[Data extracted from a collection]

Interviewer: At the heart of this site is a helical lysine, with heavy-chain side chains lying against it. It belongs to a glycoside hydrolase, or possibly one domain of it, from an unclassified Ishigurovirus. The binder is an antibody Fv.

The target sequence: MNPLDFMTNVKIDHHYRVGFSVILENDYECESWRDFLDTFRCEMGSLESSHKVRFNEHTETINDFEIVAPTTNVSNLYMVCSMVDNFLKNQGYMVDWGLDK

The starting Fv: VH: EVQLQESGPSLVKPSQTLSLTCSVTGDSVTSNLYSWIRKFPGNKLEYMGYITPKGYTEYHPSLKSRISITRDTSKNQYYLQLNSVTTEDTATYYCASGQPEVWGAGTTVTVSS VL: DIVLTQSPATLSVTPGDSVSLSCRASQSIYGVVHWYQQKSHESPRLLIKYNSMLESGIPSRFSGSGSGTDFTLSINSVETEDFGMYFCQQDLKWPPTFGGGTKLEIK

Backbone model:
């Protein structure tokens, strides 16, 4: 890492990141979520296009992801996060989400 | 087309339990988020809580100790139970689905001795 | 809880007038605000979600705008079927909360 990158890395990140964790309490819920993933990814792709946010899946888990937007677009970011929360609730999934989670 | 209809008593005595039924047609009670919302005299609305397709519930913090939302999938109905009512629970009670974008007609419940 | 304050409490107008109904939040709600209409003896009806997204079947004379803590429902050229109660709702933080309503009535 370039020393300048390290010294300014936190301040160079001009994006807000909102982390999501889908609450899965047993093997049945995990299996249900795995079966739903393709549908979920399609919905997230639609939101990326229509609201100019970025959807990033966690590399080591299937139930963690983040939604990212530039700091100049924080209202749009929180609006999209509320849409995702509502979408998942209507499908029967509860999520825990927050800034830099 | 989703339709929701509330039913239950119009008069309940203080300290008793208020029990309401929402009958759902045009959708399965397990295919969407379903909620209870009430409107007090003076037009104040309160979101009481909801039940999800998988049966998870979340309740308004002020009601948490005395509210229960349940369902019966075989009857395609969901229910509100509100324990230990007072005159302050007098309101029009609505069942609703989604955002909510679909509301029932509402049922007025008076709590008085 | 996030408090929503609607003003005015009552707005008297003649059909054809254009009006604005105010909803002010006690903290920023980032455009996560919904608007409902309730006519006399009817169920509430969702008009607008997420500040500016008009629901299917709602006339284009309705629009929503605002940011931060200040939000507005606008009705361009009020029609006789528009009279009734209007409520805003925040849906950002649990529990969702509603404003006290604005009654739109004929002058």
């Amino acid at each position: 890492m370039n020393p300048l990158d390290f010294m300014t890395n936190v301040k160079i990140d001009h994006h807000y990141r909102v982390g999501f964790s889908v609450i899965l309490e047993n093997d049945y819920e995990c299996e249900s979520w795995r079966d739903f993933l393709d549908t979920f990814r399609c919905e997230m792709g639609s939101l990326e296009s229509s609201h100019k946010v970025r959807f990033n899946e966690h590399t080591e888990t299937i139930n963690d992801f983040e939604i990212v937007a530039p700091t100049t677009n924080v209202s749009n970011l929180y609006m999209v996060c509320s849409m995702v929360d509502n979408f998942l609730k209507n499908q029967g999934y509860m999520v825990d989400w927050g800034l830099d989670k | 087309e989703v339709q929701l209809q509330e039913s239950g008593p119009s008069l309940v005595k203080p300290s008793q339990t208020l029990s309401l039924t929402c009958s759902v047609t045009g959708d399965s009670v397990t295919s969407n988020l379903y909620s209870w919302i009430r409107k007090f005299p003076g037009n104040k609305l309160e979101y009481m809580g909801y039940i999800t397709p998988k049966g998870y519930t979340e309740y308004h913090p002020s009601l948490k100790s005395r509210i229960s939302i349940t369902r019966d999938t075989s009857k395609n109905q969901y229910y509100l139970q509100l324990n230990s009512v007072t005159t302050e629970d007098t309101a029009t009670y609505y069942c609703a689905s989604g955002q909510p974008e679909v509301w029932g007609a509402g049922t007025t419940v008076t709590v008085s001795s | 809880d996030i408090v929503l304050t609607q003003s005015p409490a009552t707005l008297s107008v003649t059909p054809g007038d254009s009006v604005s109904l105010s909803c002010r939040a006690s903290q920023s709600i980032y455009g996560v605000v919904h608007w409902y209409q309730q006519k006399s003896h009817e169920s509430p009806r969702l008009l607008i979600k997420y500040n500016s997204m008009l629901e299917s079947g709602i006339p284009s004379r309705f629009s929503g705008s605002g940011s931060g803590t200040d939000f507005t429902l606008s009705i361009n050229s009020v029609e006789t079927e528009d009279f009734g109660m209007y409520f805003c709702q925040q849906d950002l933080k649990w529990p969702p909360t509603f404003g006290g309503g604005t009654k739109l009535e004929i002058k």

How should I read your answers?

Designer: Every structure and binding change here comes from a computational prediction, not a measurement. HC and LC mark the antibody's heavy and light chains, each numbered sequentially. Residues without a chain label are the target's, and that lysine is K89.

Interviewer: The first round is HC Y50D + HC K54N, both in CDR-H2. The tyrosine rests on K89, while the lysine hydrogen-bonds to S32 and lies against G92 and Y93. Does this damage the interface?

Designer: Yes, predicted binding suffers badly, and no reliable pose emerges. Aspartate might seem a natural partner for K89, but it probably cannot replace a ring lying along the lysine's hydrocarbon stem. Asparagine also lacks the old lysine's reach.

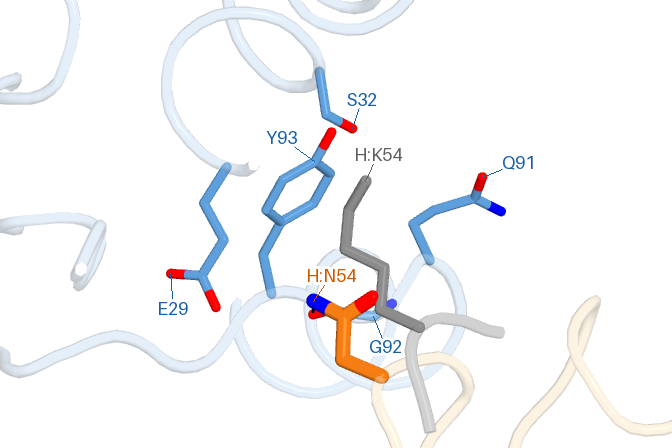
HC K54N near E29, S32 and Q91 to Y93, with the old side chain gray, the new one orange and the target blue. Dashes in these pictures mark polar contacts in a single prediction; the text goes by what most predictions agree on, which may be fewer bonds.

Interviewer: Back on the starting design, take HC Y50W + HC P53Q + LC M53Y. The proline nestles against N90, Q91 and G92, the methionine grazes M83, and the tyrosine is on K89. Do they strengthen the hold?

...

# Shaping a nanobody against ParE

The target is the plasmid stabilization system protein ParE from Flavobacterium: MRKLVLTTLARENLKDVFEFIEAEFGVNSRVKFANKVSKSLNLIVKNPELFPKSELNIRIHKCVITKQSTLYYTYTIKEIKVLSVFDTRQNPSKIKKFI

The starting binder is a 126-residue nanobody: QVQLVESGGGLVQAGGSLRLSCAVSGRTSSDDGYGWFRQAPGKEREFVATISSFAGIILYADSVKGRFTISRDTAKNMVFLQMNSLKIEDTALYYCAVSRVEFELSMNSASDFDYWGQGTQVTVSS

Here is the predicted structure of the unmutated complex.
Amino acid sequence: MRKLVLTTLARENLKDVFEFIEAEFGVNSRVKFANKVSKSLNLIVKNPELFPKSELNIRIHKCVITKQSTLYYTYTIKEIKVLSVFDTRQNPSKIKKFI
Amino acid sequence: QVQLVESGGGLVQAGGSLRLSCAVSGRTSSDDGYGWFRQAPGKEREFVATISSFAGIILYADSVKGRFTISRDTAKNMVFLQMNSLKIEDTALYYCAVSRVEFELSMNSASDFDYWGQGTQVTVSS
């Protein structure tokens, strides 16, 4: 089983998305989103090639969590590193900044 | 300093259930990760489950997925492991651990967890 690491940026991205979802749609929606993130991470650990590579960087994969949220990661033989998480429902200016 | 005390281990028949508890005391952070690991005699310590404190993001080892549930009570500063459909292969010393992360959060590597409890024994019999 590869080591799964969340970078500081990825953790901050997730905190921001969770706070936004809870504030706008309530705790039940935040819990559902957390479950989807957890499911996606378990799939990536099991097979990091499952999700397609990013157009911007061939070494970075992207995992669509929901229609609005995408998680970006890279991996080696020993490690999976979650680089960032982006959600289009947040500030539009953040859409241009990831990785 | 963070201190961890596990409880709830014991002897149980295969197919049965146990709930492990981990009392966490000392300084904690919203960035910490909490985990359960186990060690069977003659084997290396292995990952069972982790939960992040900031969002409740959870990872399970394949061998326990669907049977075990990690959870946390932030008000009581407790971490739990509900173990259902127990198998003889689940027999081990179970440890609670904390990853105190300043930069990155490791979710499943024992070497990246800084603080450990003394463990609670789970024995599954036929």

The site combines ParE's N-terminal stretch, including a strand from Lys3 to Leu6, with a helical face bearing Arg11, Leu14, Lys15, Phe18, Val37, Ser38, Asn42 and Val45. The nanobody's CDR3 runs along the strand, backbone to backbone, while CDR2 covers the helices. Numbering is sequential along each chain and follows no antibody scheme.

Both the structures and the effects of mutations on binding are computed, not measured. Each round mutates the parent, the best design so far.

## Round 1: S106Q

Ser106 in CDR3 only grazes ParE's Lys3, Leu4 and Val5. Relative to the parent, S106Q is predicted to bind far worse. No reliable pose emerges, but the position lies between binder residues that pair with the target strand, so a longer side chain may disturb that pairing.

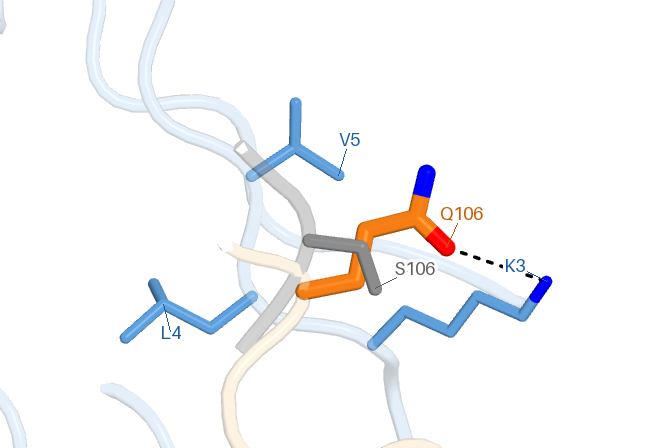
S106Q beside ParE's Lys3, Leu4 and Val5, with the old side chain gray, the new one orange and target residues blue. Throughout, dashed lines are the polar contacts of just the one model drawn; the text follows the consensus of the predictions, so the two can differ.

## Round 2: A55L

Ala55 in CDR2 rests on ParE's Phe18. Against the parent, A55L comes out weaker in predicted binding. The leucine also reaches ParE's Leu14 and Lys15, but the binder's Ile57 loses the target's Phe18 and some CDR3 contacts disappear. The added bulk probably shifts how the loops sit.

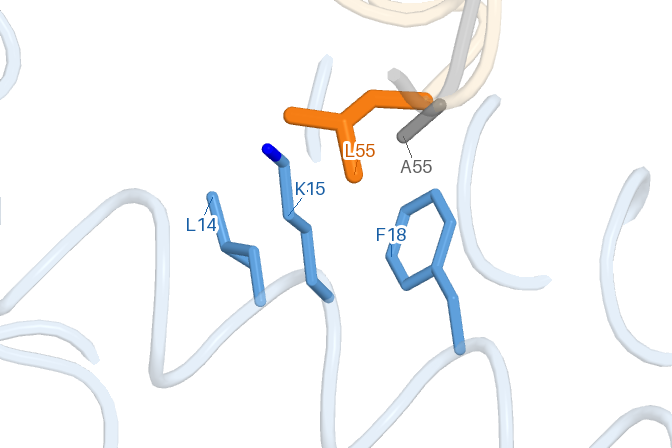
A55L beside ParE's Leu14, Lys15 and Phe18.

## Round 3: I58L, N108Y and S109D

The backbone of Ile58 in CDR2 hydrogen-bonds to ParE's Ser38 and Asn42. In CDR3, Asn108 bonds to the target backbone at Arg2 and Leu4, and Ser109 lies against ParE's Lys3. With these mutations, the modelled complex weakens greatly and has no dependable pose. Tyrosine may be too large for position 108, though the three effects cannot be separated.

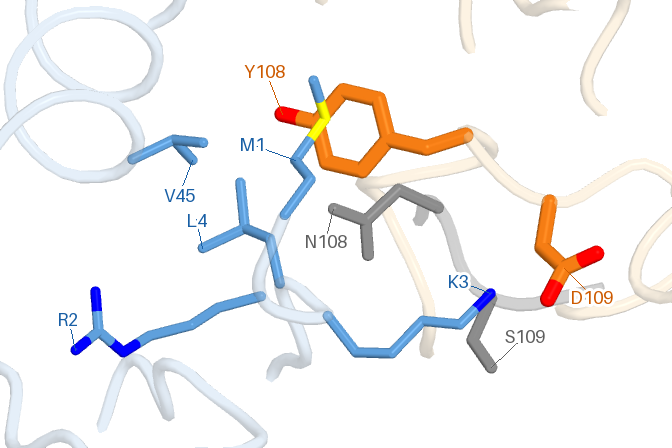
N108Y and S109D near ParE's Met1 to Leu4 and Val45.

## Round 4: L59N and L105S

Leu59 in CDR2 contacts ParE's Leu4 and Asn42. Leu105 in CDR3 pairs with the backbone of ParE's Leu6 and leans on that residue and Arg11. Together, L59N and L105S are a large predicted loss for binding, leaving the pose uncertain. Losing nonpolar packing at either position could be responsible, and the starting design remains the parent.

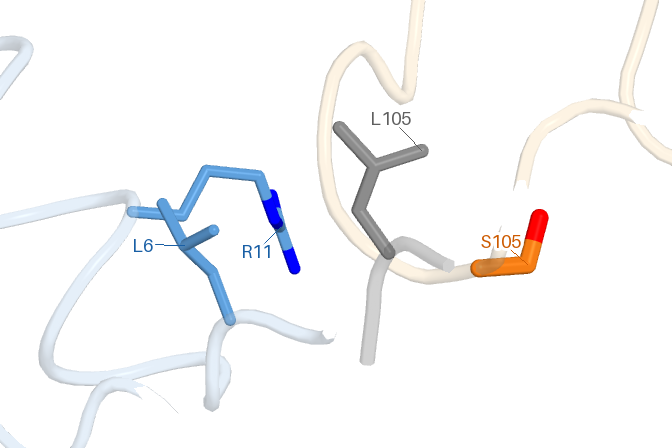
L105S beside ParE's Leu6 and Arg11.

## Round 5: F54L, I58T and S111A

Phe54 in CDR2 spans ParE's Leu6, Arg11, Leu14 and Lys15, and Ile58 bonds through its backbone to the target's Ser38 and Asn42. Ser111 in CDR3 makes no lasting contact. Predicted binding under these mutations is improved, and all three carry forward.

> AIM OF THE EXERCISE
Wherever the string "nanobody" appears in the entries above, list that line.

> EXERCISE RESPONSE
# Shaping a nanobody against ParE
The starting binder is a 126-residue nanobody: QVQLVESGGGLVQAGGSLRLSCAVSGRTSSDDGYGWFRQAPGKEREFVATISSFAGIILYADSVKGRFTISRDTAKNMVFLQMNSLKIEDTALYYCAVSRVEFELSMNSASDFDYWGQGTQVTVSS
The site combines ParE's N-terminal stretch, including a strand from Lys3 to Leu6, with a helical face bearing Arg11, Leu14, Lys15, Phe18, Val37, Ser38, Asn42 and Val45. The nanobody's CDR3 runs along the strand, backbone to backbone, while CDR2 covers the helices. Numbering is sequential along each chain and follows no antibody scheme.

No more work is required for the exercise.